START Data supplied
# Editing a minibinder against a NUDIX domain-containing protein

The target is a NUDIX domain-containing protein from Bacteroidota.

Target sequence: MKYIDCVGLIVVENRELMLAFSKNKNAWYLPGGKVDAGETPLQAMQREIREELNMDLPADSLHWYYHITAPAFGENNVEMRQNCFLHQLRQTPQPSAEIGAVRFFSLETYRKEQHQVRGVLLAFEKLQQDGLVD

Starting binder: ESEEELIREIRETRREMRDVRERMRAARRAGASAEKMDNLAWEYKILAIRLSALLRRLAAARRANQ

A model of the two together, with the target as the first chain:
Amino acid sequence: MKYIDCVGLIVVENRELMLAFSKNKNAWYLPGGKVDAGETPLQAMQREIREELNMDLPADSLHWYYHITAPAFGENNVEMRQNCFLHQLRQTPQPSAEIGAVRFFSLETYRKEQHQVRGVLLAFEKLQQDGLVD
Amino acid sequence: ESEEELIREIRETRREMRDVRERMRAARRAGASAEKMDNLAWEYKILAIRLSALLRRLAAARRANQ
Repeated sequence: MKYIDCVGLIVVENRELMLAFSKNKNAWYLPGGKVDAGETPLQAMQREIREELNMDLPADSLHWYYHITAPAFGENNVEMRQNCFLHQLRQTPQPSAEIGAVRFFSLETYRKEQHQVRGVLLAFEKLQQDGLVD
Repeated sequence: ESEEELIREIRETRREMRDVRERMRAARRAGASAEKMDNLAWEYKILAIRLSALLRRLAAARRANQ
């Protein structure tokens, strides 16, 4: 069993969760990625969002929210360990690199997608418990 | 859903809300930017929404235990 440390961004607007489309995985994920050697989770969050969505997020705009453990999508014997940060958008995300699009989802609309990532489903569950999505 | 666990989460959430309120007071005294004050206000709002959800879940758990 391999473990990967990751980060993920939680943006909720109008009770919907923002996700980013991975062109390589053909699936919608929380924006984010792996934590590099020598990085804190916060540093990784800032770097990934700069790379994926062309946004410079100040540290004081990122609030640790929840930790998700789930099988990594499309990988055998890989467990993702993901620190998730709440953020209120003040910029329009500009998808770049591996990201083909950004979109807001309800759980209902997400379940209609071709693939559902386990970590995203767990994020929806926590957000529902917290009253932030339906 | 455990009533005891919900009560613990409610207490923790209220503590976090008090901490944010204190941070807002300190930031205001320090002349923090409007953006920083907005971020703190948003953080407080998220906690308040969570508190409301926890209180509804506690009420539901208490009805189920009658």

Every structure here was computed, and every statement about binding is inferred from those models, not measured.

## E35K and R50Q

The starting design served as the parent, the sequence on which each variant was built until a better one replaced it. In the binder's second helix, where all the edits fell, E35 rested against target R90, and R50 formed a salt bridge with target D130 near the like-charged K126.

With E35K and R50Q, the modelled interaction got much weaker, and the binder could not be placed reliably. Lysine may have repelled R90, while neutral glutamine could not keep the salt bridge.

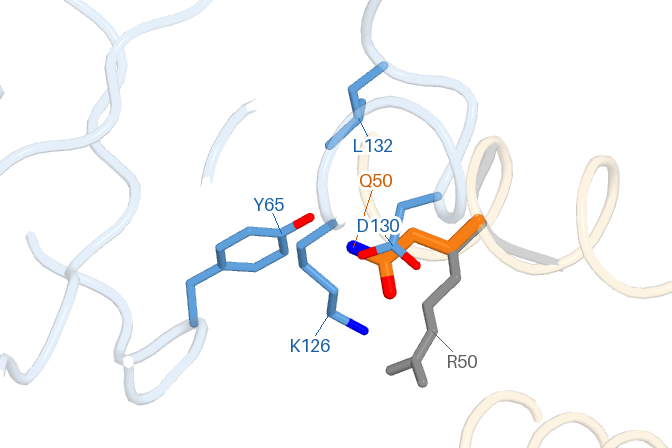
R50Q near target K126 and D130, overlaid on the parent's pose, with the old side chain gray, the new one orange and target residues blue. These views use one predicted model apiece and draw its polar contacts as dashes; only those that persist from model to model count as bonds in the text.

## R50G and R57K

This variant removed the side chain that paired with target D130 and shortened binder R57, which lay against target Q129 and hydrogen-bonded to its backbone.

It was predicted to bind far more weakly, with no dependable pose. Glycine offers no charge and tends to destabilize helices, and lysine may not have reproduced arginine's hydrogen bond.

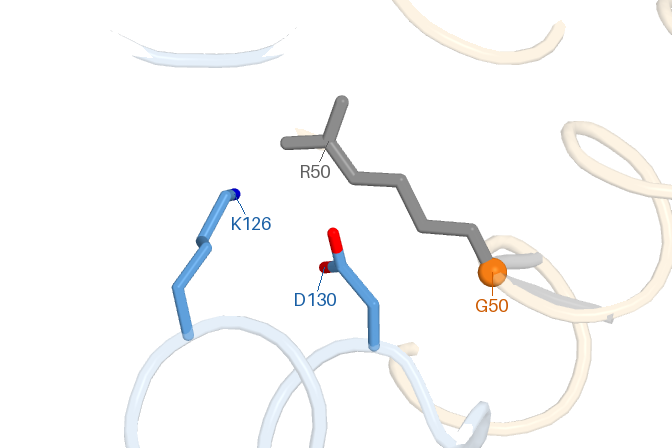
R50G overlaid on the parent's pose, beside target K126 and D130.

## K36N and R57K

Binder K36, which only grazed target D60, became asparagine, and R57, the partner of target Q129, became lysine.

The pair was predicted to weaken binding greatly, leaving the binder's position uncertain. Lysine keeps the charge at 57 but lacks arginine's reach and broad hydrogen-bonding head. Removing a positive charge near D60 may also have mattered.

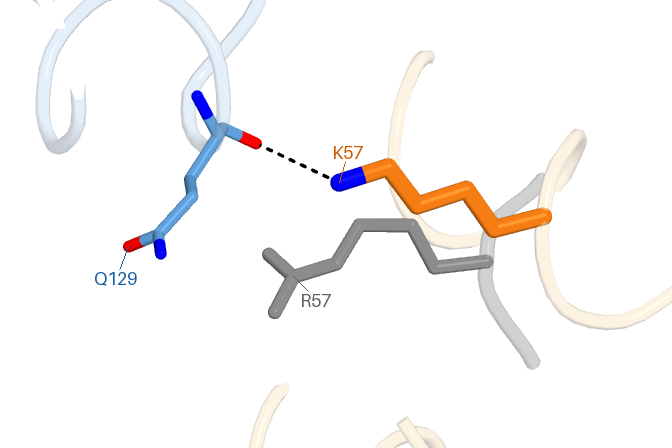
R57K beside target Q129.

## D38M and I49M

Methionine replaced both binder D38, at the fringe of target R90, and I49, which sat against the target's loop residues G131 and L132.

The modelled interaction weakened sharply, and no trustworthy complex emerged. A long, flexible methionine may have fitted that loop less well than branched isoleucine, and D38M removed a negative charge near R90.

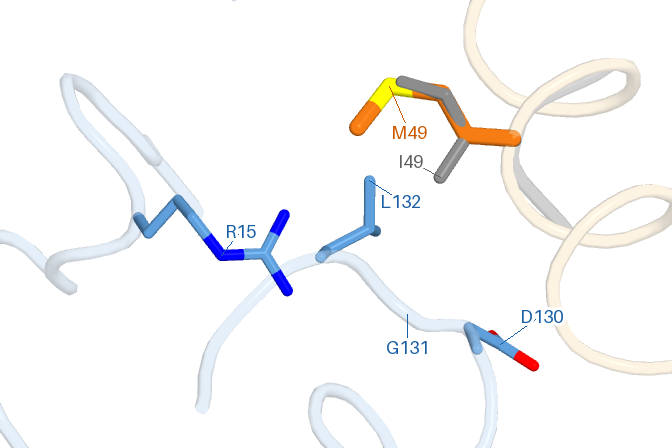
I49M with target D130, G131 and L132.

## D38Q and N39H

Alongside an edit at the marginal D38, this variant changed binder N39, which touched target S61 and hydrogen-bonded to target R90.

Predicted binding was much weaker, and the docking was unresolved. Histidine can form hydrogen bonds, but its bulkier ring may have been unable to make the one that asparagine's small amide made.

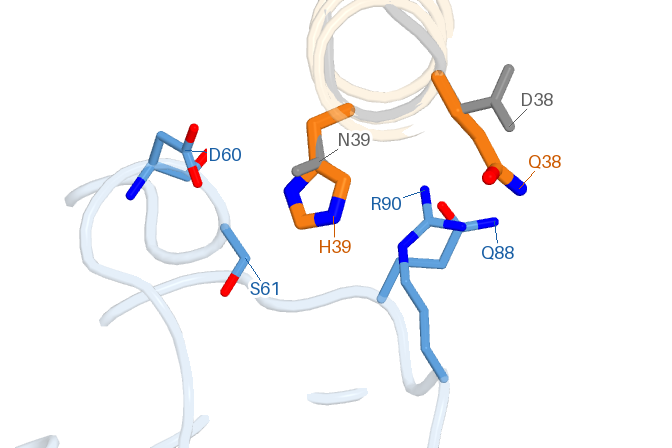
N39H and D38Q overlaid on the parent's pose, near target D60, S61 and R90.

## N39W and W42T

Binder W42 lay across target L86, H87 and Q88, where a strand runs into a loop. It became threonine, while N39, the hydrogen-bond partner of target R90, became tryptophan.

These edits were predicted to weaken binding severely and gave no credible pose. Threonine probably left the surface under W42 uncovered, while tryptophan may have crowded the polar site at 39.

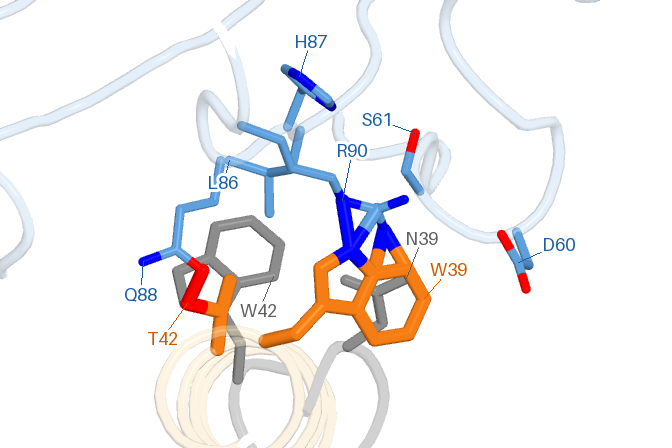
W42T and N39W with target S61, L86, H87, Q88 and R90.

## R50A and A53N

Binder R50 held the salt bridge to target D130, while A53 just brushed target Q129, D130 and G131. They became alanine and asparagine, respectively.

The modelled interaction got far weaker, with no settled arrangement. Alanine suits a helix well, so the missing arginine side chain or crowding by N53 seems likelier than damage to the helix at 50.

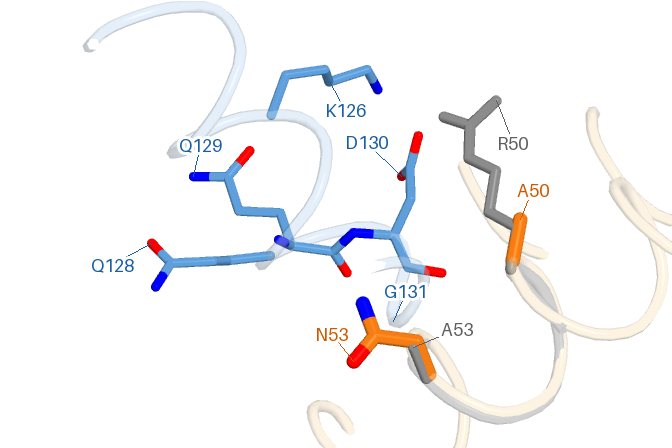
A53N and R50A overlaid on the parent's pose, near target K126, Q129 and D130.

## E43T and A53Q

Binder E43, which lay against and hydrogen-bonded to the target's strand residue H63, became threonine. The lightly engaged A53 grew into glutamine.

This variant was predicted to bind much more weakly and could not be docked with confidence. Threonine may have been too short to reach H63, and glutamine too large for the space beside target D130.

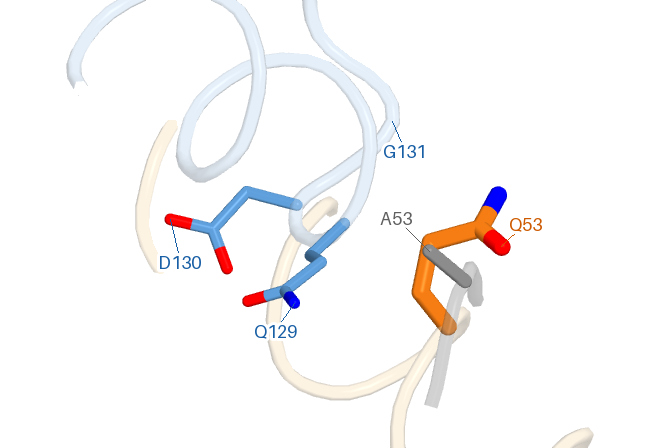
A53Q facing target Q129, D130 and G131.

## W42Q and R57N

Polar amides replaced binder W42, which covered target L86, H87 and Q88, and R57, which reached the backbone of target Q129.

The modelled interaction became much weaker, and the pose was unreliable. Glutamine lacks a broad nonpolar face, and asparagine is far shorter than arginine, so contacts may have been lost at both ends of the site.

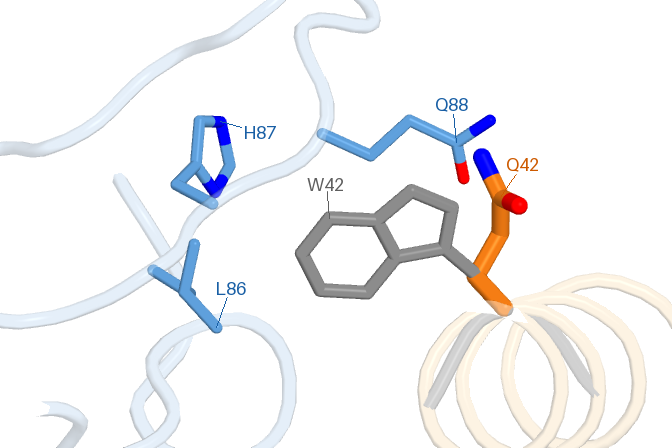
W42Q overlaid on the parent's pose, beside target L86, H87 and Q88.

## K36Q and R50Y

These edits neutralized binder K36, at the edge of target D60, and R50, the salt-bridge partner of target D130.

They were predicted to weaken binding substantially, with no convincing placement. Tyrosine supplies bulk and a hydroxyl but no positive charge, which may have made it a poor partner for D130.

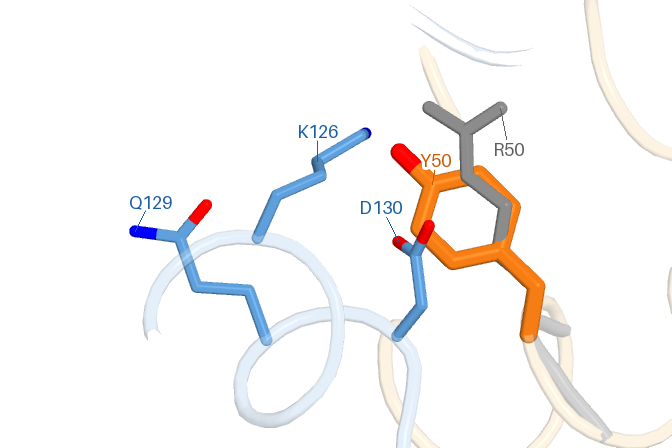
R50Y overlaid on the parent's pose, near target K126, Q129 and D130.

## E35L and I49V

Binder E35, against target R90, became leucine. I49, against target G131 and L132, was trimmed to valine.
END Data supplied
§ **Instructions to follow**
Filter the listing above down to the lines that contain the word "where".

§ **Reply to the exercise**
The starting design served as the parent, the sequence on which each variant was built until a better one replaced it. In the binder's second helix, where all the edits fell, E35 rested against target R90, and R50 formed a salt bridge with target D130 near the like-charged K126.
Binder W42 lay across target L86, H87 and Q88, where a strand runs into a loop. It became threonine, while N39, the hydrogen-bond partner of target R90, became tryptophan.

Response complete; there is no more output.